Normal Cells and the Formation of Cancer
Discussion of cell behavior, the role of DNA in regulating cell growth, and what goes wrong when cancer starts.Robert Weinberg, PhD
Daniel K. Ludwig Professor for Cancer Research
Massachusetts Institute of Technology
ROBERT WEINBERG, PhD
You might think that there's a central governor somewhere in the body that tells all the cells in the body how they should behave, but that's not the way things work. The fact is that each individual cell throughout the body is empowered to make important decisions, albeit decisions that are strongly influenced by its neighbors. And that empowerment, that license which individual cells are given, also represents a danger.
Well, as is the case with all forms of life, DNA is the master regulator here. Each of our cells carries within it a whole complement of genes, which instruct that cell as to when it should grow and when it should be quiet and not grow. In other words genes tell individual cells when is an appropriate time for it to proliferate--to grow and divide--and when it should cease and desist from growing and dividing. Now the DNA molecule that carries all this information is, like all other entities inside the cell, a physical object that is subject to damage, subject to corruption.

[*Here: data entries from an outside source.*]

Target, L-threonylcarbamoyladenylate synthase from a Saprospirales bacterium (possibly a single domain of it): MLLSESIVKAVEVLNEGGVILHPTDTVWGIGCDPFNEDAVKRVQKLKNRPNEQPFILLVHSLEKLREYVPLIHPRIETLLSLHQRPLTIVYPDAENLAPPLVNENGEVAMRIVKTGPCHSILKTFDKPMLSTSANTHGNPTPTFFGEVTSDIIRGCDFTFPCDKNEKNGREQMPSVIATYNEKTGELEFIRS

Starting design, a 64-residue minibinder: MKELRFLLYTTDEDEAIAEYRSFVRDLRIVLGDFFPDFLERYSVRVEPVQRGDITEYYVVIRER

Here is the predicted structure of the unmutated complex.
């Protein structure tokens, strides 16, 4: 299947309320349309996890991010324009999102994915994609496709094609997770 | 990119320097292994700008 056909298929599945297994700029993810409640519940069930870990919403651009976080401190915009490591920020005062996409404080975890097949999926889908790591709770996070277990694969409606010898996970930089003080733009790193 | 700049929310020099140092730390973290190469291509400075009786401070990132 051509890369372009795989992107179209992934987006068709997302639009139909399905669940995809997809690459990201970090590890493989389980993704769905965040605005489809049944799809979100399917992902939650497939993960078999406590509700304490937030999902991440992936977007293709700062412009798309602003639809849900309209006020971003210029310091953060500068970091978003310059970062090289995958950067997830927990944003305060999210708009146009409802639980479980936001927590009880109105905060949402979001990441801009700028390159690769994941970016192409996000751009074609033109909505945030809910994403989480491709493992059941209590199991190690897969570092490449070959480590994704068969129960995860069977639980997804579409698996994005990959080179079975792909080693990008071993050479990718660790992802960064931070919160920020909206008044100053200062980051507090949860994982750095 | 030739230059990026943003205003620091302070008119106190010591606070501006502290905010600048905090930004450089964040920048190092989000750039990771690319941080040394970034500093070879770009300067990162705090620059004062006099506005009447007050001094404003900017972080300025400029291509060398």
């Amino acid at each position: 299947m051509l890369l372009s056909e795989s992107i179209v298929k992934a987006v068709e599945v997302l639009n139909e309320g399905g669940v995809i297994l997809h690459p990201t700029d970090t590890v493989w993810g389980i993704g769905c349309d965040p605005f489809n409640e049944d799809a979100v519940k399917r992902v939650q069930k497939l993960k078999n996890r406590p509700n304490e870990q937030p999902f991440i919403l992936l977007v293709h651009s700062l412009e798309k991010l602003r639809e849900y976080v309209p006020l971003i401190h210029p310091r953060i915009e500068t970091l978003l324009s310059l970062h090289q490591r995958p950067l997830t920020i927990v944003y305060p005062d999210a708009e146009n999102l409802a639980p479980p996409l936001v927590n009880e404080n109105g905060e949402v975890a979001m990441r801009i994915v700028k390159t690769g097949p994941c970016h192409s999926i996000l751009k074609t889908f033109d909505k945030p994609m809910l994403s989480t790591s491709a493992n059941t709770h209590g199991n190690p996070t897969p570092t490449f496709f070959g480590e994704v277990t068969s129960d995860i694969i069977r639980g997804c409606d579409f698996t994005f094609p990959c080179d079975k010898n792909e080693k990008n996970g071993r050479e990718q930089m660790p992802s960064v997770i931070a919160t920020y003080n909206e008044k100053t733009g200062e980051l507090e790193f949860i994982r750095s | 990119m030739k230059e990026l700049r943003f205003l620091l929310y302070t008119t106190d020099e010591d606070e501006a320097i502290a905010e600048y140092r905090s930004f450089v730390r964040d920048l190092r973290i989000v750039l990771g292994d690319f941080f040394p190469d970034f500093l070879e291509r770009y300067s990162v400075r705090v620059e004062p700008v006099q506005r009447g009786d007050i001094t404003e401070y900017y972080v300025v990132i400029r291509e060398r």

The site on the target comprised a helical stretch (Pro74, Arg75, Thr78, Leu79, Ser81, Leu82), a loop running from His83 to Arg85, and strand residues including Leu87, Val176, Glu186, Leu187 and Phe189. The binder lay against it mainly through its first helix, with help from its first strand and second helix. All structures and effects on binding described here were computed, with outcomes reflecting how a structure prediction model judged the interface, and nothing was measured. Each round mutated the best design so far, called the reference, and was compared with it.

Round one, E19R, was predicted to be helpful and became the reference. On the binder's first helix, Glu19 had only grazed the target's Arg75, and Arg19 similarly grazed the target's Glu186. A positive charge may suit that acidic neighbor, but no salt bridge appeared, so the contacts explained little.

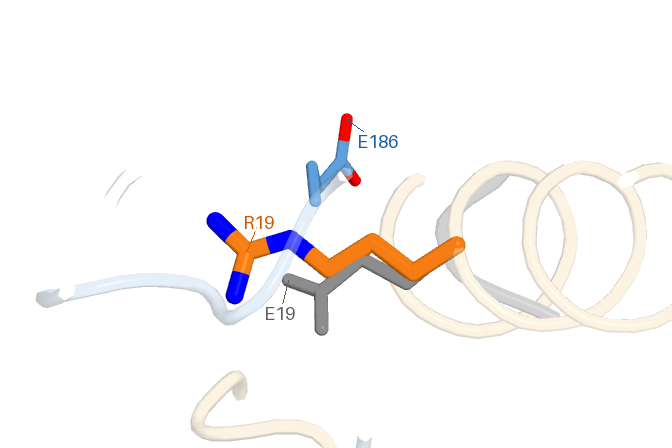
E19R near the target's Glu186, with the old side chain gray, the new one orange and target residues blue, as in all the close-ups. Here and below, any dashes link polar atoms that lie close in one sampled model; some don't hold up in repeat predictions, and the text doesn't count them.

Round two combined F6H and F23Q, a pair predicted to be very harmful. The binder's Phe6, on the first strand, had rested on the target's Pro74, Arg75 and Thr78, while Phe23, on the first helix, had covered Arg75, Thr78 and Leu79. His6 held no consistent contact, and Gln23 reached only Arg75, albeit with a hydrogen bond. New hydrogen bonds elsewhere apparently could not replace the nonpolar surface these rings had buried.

When these DNA sequences become damaged you get mutant genes and some of these mutant genes may begin to tell the cell to grow and divide inappropriately. In other words, a normal gene will tell a cell that it should stop growing, but a mutant gene--a damaged gene that has altered sequences in it--may tell a cell that it should start growing and dividing even though the conditions around the cell tell that cell to stop growing and to pull back from the program of growth and division.